9/25/08

Copyrighted Governmental Works.... Why???

First off, I'm going to let you know that I am very biased on this topic, and believe that it is the goverment's express duty to make its laws known to the people they affect.  So, when I was at the Oklahoma Supreme Court, and managing the court's public website, OSCN, we made every effort to make whatever writings came out of the court available online.
But, there are a number of governments, from local to state, that attempt to put a copyright on any and all of their publications, and use that as leverage to either sell access to the information via their own publications or through publishers like Westlaw and Lexis.  Oregon just recently backed off of their attempt to sue for copyright protection once there was a public outcry against them.  My good friend Bonnie Shucha, up in Wisconsin, blogged about that case back in July.
I read today on CNET that Carl Malamud is trying to take on any government that he can by copying their published works and making it available on public.resource.org.  Great idea, but pretty hard for one man to do.  But, I do like how he is putting the web to use by also hosting the Pacer Recycling website where you can upload your old Pacer documents to his site, and others can then use them rather than going back to Pacer.
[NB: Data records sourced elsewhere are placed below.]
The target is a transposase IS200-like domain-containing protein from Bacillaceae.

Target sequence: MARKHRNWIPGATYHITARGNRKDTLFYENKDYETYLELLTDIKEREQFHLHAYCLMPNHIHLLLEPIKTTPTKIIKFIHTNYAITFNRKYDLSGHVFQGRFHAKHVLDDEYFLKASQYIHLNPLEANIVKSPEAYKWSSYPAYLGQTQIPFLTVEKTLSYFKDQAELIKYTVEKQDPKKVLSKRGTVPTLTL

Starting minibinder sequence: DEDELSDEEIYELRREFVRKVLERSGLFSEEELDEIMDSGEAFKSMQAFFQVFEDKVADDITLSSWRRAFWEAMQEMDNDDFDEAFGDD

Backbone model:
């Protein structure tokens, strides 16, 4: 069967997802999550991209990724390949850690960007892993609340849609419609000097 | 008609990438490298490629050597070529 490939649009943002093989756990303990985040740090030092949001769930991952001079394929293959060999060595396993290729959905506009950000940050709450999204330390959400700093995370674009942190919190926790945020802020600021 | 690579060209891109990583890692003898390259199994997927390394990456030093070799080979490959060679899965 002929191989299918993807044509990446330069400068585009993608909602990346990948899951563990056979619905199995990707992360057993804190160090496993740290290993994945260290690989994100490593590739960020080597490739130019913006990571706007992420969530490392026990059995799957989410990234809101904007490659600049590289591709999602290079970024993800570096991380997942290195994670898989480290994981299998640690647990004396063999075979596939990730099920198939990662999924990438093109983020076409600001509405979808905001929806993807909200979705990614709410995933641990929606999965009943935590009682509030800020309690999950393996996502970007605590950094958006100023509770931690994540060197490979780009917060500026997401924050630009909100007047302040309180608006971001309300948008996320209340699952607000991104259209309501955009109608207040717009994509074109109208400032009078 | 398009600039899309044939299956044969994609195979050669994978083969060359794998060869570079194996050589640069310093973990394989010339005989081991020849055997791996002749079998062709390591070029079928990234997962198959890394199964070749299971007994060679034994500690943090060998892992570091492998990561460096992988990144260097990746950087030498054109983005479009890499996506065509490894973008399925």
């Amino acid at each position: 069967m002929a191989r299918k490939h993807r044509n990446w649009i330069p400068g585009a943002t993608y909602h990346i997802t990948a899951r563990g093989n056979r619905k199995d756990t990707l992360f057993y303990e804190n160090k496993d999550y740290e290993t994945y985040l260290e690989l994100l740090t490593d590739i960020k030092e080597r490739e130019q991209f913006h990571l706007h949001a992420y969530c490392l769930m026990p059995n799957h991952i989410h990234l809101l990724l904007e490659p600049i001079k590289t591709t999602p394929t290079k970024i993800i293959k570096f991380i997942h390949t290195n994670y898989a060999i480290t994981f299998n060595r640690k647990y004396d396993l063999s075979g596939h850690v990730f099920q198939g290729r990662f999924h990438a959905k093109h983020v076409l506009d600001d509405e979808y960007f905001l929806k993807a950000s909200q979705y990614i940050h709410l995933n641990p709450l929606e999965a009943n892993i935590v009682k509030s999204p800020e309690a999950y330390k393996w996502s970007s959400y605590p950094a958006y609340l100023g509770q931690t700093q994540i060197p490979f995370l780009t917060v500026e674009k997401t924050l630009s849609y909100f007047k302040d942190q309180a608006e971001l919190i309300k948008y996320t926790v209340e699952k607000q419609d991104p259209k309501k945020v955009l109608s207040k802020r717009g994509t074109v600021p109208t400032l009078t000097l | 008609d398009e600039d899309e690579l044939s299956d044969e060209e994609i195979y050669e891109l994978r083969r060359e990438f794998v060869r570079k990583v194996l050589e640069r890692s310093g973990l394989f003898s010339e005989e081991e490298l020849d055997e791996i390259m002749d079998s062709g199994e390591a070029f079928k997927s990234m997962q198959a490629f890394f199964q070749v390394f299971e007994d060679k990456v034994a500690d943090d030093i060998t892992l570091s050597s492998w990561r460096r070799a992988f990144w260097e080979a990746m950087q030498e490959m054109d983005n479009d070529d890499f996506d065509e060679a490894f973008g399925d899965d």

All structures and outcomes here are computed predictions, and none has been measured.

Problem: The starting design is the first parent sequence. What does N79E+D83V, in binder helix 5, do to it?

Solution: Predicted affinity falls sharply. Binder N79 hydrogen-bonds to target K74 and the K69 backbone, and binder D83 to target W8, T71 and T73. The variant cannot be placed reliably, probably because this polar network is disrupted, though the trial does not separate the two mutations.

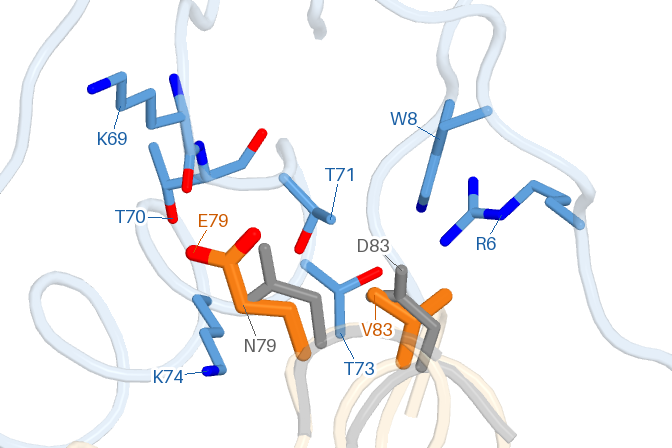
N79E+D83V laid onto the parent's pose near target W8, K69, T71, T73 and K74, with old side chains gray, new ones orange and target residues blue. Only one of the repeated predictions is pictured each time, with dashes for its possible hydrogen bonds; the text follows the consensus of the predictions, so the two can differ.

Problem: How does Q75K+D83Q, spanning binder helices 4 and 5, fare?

Getting governments to contribute to the public domain shouldn't be a difficult task, but it can be.  Even when I was at OSCN, we offered the free use of our database to house the court decisions and statutes of other states.  We only had one state to take us up on the offer (good ol' Wyoming!!)  We even helped digitize some of their older cases and put the whole thing in Universal Citation System format, so that the big boys at the major legal publishers didn't try to sue for the pagination rights.  I was truly surprised when other courts didn't take us up on the offer to house their cases.  There were actually a couple of them (who shall remain nameless Western Mountainous States) that were actually pretty hostile to the idea because they thought it would cut a revenue source for them.